Project 2: Mouse Tracking


Zak Andree, James Darpinian, Michael Terkowitz

Introduction

For our second project we have decided to do a mapping task using the ER1 robot platform. We plan to use optical mice instead of wheel encoders to sense the position of the robot more accurately.

Shameless Citations

Rodney Brooks states in "Achieving artificial intelligence through building robots" that robots should work in the real world instead of toy worlds. Our robot will work in real life environments. "The Polly System" by Ian Horswell describes how Polly navigates an office environment with a predefined map. Our robot will attempt to construct a map instead of using a predefined one.
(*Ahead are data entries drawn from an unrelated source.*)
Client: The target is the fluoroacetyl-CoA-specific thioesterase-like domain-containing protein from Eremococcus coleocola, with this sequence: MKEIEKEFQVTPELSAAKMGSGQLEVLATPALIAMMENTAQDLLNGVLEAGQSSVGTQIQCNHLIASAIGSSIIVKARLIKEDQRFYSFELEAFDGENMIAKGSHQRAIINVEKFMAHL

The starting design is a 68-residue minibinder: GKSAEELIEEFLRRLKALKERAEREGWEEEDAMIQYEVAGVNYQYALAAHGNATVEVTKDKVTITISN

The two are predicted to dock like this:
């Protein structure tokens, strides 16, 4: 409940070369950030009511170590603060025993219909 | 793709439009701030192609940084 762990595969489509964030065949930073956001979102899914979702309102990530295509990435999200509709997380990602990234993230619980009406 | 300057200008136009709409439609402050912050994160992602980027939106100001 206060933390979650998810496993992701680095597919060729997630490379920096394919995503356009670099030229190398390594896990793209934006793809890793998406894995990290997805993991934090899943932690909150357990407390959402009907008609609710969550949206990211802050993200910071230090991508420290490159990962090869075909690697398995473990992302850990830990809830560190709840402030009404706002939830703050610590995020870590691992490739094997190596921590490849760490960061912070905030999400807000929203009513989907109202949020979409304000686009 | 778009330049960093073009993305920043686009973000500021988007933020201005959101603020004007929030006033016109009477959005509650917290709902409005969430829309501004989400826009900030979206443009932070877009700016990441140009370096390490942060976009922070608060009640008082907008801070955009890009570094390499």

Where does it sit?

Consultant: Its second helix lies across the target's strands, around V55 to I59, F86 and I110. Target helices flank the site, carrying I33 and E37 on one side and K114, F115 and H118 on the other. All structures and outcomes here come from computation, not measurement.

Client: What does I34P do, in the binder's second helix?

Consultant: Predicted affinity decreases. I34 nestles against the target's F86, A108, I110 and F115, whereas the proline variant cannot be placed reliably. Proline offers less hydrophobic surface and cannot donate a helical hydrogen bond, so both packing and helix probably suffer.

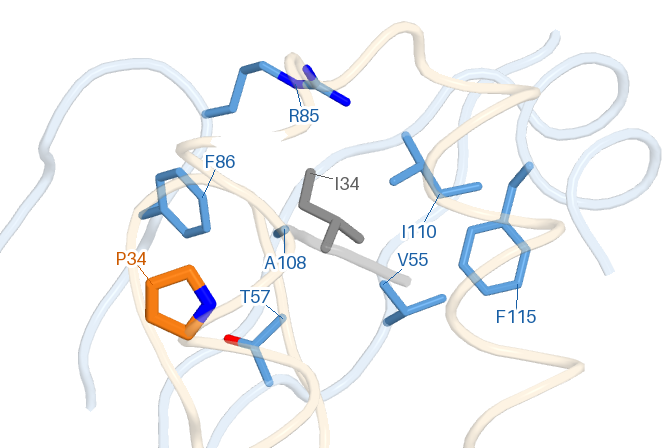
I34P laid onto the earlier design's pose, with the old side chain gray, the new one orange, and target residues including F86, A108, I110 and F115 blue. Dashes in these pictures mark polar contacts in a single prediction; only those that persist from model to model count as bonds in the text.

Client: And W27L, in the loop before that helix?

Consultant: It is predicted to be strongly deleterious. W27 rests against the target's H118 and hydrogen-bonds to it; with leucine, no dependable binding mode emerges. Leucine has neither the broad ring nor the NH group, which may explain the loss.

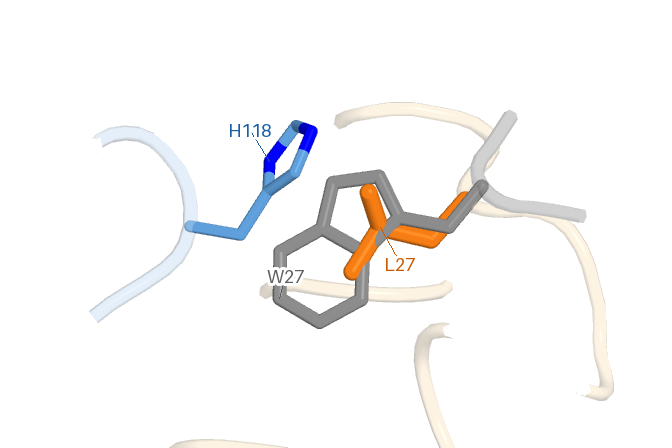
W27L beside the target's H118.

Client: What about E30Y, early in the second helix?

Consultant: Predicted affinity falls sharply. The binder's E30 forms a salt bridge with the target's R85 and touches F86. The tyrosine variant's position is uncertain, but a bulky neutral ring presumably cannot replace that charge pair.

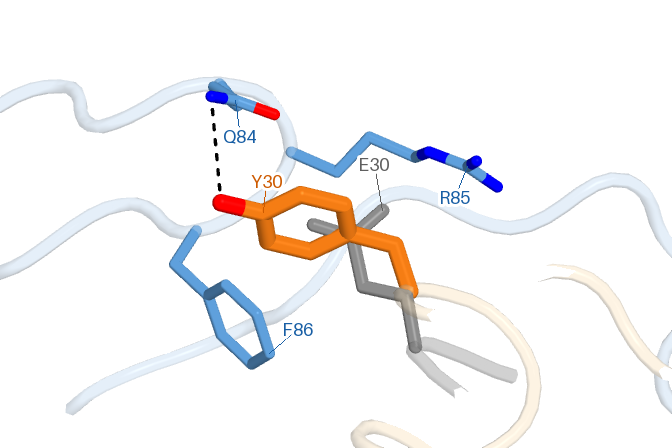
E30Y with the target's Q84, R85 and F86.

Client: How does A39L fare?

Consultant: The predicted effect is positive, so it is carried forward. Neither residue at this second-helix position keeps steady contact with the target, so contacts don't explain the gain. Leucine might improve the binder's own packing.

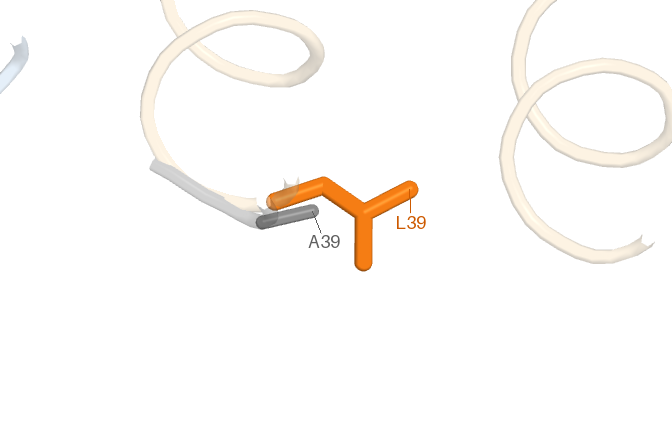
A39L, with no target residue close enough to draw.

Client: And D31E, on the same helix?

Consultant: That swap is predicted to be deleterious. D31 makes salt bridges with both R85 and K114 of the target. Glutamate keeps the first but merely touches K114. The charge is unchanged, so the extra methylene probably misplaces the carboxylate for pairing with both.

Unlike in "Experiments in Automatic Flock Control" we will not use ridiculous equations to define the motions of our robot. Dervish was much like Polly in that it needed a predefined map, which our robot will not. We considered using Monte Carlo localization but we hope that the mice will provide accurate enough tracking so that a probabalistic approach is unnecessary. "Probabalistic Robot Navigation in Partially Observable Environments" uses Markov models, which are probabalistic, unlike our approach to robot localization. The paper "Exemplar-based Primitives for Humanoid Movement Classification and Control" is completely unrelated to our robot in any way.

Progress

We have obtained two USB optical mice to use in tracking the robot's motion. We plan to use DirectInput to get input from both mice at once. We also have some C++ code derived from the ER1 sample code using their API. This code successfully drives the robot forward for 5 seconds. There is also sample code which can read the sensors. It should be easy to combine the sensor code to make a robot which drives forward avoiding obstacles.